According to a story in National Floor Trends magazine, titled Karastan rugs featured in Frank Lloyd Wright's home, those early discussions between Wright and Karastan led the Frank Lloyd Wright Foundation to choose a Karastan product for the newly restored Taliesin West, Wright’s home in Scottsdale, Ariz.

“The reason we selected Karastan for the living room of Taliesin West was because of the color selection available, the quality of Karastan’s carpets and Wright’s relationship with Karastan. Wright talked to Karastan in 1955 about collaborating on a line of carpets with the Wright design,” said Doug Volker, the foundation’s director of licensing and product development.

Matching the carpet in historic photos, Karastan donated 1,495 sq. ft. of new carpet to bring the Taliesin West living room and adjacent dining cove back to their former beauty. The carpet selected for the restoration project, Karastan’s Cambridge Shores in Glazed Wood color, was custom made and bound into five rectangular rugs to fit the space.

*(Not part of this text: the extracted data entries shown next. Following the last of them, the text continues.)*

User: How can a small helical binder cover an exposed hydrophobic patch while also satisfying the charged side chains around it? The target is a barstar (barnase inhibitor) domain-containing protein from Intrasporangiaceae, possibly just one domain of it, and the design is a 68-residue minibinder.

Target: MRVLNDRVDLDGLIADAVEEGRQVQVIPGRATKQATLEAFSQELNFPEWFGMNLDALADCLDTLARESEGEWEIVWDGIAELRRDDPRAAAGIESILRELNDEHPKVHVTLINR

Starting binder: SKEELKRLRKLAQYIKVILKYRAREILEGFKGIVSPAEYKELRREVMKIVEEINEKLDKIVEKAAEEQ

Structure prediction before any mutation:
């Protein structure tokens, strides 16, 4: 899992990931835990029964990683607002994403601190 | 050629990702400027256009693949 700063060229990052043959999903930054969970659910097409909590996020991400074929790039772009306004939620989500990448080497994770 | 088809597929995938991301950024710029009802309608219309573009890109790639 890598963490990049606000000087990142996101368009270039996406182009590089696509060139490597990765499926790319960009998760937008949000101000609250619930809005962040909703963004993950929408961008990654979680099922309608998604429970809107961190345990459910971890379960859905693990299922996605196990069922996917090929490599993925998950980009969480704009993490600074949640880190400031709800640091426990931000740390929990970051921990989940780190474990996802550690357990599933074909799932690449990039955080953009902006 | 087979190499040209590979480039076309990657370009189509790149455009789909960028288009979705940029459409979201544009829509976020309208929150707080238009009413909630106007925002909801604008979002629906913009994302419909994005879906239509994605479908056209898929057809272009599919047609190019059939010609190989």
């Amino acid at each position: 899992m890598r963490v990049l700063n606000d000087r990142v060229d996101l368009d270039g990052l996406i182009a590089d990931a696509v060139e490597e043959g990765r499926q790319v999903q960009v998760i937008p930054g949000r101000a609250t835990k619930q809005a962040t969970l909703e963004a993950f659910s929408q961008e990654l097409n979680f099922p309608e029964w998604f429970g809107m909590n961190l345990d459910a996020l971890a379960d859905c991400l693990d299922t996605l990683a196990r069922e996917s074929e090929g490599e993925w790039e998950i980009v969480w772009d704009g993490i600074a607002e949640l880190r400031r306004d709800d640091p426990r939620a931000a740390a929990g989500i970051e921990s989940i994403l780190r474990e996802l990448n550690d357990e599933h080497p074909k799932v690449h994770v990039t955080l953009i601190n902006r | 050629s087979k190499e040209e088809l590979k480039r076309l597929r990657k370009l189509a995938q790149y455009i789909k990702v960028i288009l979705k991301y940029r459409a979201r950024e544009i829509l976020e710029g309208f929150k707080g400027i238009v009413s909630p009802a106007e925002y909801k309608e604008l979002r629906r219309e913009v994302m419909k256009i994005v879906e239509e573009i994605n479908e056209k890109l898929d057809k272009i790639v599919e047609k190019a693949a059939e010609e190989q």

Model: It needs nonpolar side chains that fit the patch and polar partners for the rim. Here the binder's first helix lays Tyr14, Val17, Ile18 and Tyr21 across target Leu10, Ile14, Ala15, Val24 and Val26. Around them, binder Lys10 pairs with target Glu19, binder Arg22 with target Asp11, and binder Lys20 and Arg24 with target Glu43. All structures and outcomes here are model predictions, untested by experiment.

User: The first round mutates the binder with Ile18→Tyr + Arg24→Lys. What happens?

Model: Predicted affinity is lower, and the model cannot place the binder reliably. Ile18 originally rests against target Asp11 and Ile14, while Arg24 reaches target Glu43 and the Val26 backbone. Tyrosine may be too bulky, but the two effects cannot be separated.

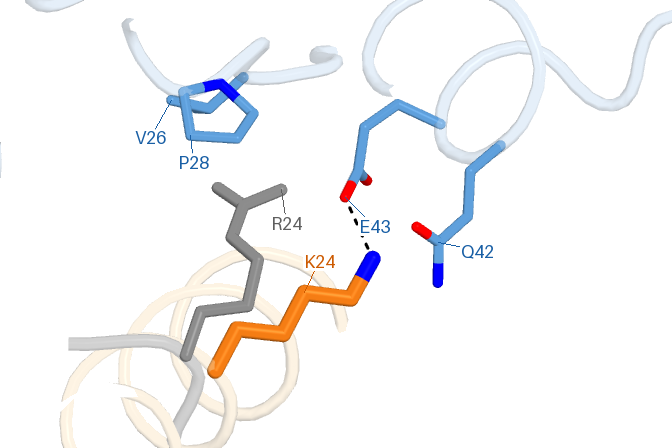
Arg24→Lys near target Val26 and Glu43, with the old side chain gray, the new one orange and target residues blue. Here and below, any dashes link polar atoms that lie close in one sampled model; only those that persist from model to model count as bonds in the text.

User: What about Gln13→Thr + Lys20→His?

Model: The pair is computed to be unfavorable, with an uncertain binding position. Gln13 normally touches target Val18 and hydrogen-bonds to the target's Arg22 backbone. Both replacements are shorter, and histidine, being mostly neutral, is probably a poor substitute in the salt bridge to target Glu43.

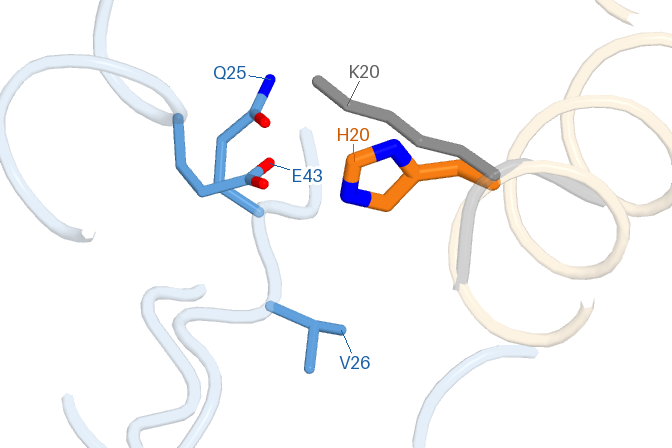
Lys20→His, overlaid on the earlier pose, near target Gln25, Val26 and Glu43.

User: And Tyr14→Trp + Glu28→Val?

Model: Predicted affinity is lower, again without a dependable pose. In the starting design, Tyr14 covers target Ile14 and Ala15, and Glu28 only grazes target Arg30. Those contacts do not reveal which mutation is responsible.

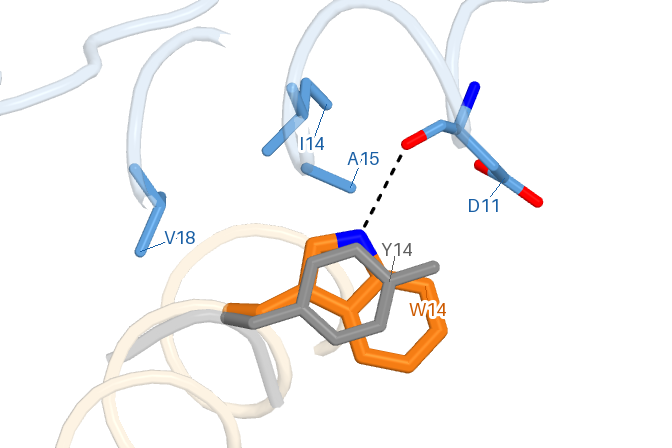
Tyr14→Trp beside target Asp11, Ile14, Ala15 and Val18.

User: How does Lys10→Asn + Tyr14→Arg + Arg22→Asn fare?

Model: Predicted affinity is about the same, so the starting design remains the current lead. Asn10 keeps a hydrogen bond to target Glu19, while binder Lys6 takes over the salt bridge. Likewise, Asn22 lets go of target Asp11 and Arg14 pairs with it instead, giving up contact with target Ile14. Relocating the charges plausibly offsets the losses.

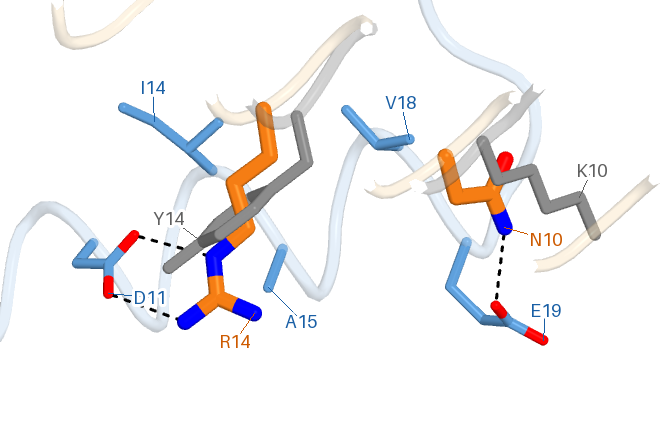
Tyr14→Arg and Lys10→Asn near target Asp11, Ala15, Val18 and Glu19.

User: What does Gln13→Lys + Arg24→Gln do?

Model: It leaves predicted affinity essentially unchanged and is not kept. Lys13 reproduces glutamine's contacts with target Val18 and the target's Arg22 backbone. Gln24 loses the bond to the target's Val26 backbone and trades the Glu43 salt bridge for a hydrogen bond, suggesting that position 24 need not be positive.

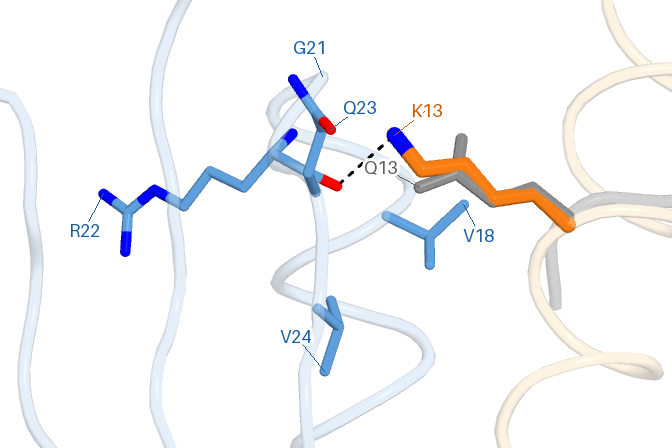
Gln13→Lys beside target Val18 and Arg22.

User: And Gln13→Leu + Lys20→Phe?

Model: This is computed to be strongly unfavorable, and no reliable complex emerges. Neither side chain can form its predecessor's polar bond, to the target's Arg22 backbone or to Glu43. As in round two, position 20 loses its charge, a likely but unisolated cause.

Wright began building Taliesin West in 1937 as his personal home, studio and architectural ampus, and no doubt was still making changes in 1959 when he died. Each year more than 150,000 visitors tour this historic property in the foothills of the McDowell Mountains to admire the genius of the man who continues to impact interior design, architecture and ideas about sustainability and green living.”

The Robie house in Chicago, built during the early days of the architect’s career, also has carpet designed and manufactured by a CRI member. (See related blog article Carpet in Frank Lloyd Wright's Robie House.)

Congratulations to Karastan for contributing to this historic project. The Karastan carpet looks right at home in the beautiful desert setting.